– Что ты делаешь?
Вместо ответа она указывает на кусок картона у нее на коленях. На нем большими буквами написано «Голодовка».
Чуть ниже уточнение мелким шрифтом: «До завтрашнего утра».
– Голодовка до завтрашнего утра? А смысл?
Сестрица сверлит меня взглядом и осторожно отдирает один конец клейкой ленты.
– Мама купила шоколадные хлопья из органического сырья и без пальмового масла. Я не смогу от них отказаться. Я их обожаю, – бормочет она уголком рта.
Затем вновь берет мегафон и начинает горланить свои лозунги. Мама в ответ вопит из кухни. В довершение всего в ведьмином чулане не переставая надрывается саундтрек из «Звездных войн».

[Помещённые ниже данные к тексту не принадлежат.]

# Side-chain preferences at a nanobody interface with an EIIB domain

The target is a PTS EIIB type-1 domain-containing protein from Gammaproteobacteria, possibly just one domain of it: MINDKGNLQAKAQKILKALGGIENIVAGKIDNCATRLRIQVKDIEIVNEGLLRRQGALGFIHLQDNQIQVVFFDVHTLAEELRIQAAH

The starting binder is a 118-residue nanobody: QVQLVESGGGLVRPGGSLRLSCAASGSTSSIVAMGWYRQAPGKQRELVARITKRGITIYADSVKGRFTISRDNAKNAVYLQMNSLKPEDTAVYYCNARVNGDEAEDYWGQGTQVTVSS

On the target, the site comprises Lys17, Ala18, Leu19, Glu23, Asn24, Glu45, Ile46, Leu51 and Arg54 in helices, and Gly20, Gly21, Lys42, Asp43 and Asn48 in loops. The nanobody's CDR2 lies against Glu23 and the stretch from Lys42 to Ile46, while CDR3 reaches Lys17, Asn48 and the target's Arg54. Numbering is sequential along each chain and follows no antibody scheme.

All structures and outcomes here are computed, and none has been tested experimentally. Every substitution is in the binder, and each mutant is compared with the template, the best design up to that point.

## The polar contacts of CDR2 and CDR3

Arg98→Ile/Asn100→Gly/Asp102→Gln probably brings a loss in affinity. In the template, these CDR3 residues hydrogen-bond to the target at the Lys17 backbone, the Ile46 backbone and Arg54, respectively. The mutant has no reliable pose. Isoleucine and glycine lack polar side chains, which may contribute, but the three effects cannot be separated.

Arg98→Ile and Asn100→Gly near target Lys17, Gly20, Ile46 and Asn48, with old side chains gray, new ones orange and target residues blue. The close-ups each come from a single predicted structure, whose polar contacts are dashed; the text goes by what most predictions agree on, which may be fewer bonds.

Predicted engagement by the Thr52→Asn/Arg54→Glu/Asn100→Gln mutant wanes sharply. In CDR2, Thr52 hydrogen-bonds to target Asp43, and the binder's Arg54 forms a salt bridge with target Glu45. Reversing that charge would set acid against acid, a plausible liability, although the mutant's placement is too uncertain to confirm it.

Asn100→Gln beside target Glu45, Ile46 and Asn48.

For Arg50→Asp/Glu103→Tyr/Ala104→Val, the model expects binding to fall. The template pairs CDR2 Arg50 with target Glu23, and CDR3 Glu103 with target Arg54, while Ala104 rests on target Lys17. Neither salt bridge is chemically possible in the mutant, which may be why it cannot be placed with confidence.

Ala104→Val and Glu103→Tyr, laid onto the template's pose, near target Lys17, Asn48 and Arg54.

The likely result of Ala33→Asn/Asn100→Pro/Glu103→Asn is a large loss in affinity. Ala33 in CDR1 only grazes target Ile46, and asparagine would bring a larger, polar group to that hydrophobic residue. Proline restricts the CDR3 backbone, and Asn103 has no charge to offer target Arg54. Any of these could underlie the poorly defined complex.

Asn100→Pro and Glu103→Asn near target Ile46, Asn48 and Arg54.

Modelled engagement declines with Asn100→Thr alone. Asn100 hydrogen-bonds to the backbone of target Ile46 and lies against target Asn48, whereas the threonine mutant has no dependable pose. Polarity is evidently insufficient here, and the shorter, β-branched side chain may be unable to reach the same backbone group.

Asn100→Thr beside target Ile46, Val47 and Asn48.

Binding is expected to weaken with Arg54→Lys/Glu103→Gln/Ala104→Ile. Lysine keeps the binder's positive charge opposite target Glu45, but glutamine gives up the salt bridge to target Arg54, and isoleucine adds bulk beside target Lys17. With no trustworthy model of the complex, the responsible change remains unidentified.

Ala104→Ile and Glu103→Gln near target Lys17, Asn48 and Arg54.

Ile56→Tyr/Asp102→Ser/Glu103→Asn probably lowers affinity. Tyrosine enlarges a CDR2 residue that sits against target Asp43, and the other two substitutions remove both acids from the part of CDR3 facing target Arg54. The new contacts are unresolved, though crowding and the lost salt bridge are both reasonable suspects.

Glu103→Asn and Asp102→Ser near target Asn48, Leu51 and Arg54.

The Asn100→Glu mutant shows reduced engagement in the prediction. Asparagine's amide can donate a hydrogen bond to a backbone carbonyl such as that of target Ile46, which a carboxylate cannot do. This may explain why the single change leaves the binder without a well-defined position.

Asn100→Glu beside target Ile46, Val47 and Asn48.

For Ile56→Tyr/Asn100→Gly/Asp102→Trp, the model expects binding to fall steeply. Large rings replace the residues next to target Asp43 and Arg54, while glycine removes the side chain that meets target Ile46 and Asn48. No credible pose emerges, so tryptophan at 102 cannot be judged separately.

Я укрываюсь от этого хаоса в своей комнате. К тому же у меня идея. В недрах мусорной корзины, среди двух скомканных листков бумаги, высохшего фломастера и обертки от плитки шоколада ждет своего часа ластик. Он словно манит меня.
В конце концов, что я теряю?
Я вынимаю его из корзины.
Кладу на стол.
Открываю левый ящик стола и достаю лист бумаги, белый, как только что выпавший снег.
Беру карандаш.
Кладу его слева от бумаги, параллельно краю. Справа кладу ластик.

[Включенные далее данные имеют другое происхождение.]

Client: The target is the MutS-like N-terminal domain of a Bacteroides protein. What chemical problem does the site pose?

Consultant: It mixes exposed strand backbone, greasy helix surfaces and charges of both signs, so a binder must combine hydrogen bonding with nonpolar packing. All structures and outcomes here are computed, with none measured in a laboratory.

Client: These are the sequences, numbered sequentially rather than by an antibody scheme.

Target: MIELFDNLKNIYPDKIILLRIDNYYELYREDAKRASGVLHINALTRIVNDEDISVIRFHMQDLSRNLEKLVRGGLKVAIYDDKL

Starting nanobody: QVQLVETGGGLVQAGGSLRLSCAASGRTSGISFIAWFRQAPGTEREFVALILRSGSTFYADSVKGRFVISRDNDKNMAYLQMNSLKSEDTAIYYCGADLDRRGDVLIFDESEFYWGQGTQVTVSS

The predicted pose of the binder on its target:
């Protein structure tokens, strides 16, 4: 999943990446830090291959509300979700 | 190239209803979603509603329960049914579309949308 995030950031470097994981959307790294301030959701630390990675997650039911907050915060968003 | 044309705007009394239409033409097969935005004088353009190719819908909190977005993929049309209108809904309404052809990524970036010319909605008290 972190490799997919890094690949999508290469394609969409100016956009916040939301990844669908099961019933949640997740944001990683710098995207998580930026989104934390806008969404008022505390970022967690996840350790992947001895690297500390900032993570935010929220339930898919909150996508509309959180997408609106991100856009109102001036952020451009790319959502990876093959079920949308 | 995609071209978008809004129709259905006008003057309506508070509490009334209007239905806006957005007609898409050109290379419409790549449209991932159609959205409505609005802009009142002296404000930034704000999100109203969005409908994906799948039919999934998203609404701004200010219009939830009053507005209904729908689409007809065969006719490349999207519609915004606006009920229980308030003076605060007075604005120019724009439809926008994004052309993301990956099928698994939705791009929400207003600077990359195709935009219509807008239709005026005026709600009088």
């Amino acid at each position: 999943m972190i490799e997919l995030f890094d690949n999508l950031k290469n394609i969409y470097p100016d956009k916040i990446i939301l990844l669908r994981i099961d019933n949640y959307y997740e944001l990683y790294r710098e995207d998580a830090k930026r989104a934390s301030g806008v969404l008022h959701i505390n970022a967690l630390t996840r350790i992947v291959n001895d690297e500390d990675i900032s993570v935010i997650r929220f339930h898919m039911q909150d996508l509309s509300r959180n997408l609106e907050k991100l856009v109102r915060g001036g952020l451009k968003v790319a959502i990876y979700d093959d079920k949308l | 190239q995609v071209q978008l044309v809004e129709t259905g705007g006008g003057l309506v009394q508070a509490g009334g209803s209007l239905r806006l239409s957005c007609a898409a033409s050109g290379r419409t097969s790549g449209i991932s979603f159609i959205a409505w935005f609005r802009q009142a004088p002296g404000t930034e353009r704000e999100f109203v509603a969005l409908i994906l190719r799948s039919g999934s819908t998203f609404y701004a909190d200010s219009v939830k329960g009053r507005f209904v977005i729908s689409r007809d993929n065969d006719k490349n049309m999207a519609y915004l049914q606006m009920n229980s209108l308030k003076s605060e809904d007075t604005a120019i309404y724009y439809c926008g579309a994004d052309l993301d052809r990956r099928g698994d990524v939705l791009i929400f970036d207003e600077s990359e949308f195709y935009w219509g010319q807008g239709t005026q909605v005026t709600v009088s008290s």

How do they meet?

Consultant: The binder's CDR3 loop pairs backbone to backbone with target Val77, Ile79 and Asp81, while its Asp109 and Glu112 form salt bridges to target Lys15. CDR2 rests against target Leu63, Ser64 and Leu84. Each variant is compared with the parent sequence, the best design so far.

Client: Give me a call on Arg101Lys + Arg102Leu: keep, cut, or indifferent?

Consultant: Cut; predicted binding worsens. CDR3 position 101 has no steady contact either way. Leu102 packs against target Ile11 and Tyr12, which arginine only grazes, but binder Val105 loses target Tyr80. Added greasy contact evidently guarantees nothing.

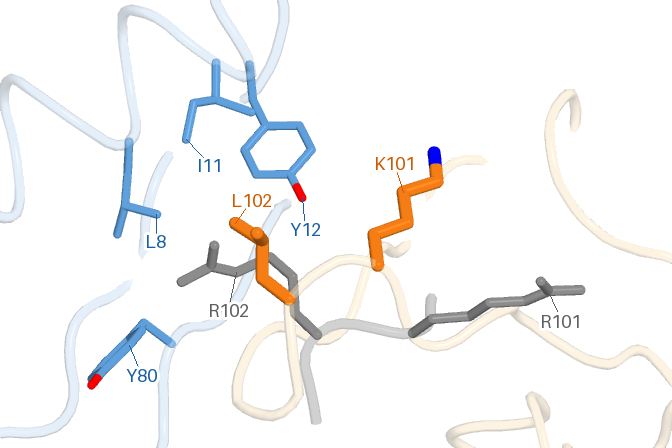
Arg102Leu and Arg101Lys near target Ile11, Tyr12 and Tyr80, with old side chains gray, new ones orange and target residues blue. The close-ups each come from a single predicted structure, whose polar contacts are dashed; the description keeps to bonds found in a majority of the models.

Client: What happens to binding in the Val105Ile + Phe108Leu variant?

Я закрываю глаза. Мне кажется, что предстоящее действо должно быть похоже на священный ритуал. Я вспоминаю инструкции продавца «Фиеста Маркета».

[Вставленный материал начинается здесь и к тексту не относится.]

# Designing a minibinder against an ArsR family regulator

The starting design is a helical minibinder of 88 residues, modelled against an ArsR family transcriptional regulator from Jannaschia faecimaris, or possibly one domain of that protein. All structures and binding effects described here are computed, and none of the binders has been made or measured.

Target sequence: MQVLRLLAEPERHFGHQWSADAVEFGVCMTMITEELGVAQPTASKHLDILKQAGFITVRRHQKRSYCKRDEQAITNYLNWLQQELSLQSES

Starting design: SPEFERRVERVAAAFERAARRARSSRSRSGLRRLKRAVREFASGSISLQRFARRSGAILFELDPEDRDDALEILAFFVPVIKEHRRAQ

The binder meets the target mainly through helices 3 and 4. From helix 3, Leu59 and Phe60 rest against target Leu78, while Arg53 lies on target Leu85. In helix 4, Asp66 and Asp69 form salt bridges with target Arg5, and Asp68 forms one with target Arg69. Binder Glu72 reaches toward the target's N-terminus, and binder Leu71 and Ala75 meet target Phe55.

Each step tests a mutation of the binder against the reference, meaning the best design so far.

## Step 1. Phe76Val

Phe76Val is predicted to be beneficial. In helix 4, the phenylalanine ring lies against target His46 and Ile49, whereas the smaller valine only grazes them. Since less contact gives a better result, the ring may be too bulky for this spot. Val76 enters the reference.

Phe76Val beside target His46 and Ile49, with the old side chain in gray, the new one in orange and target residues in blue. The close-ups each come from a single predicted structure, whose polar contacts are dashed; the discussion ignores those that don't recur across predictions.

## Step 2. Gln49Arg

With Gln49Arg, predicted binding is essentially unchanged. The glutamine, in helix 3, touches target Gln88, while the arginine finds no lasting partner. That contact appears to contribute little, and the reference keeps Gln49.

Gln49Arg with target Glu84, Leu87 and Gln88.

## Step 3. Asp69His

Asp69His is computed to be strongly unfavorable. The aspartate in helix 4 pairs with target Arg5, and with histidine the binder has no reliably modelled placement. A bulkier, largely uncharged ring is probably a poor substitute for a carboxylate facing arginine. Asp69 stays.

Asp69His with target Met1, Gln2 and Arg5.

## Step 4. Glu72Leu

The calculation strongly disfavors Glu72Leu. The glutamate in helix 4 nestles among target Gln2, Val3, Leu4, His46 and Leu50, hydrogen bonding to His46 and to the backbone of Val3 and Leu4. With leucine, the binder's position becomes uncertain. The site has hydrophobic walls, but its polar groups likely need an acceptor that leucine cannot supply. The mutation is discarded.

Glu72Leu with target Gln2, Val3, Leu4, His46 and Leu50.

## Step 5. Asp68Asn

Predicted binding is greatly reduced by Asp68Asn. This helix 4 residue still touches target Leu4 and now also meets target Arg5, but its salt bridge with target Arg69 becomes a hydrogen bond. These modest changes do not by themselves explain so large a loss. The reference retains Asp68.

Наконец я открываю глаза, беру карандаш и, затаив дыхание, аккуратным почерком вывожу: «Дунайский окунь». Я действую медленно. Как будто я в другом измерении, в невесомости, и вопли моей матери, крики сестры и надрывающийся телефон слышны как сквозь вату.
Я беру ластик и чувствую, что он теплый. Если, конечно, это не игра моего воображения. Я лишь слегка провожу им по бумаге, и буквы легко стираются. Волшебный он или нет, но стирает отлично. Тут уж я в любом случае ничего не теряю.
– За стол! – зовет мама.
– Ни за что! Лучше умереть! – отвечает сестра.
Я смотрю на листок перед собой. На нем не осталось ни малейшего следа от написанного. Лишь несколько мягких крупинок, которые я смахиваю рукой. Я выглядываю из комнаты и слышу, что Мисс Всезнайка не сдается и протест продолжается.
– Нет материнской диктатуре! – вопит она и изо всех сил цепляется за спинку кровати, а мать пытается ее оторвать.
Неожиданно странный запах щекочет мне нос. Я принюхиваюсь. Запах доносится с кухни. Появляется черный едкий дым.
– Мам! Рыба горит!
Мама несется на кухню. Слишком поздно! На сковороде осталось лишь несколько обугленных рыбьих скелетов. Как тоненькие черные веточки.
Наш обед улетает в распахнутое настежь окно вместе с едким запахом гари, заполнившим кухню. Мисс Всезнайка наконец уступает и соглашается есть вместе с нами цветную капусту, тем более что она выращивалась на биодинамическом экологически чистом производстве, не причиняющем вреда окружающей среде.
Я вяло ковыряюсь в своей тарелке, аппетита нет. У меня кружится голова. Я не могу в это поверить. Неужели это ластик превратил окуня в горстку пепла? Но тут меня окликает мама:
– Эмиль!
Я смотрю на нее взглядом лунатика, который только что очнулся.
– Все в порядке? – спрашивает она встревоженно.
– Да-да. Капуста очень вкусная, – отвечаю я.
– Тогда почему ты макаешь хлеб в стакан с водой?
Я ничего не отвечаю, тупо уставившись на размокший кусок хлеба в руке.
Покончив с едой, мы помогаем маме убрать со стола, и я галопом мчусь в свою комнату. Я так и эдак переворачиваю лист бумаги, разглядываю его со всех сторон. Он девственно белый.
На этом листке я написал «Дунайский окунь».
Потом стер надпись ластиком.
И окунь исчез.
Не может быть! Это совпадение. Да, простое совпадение. Что же еще?
Ты видишь, что бывает, когда за дело берется твой отец?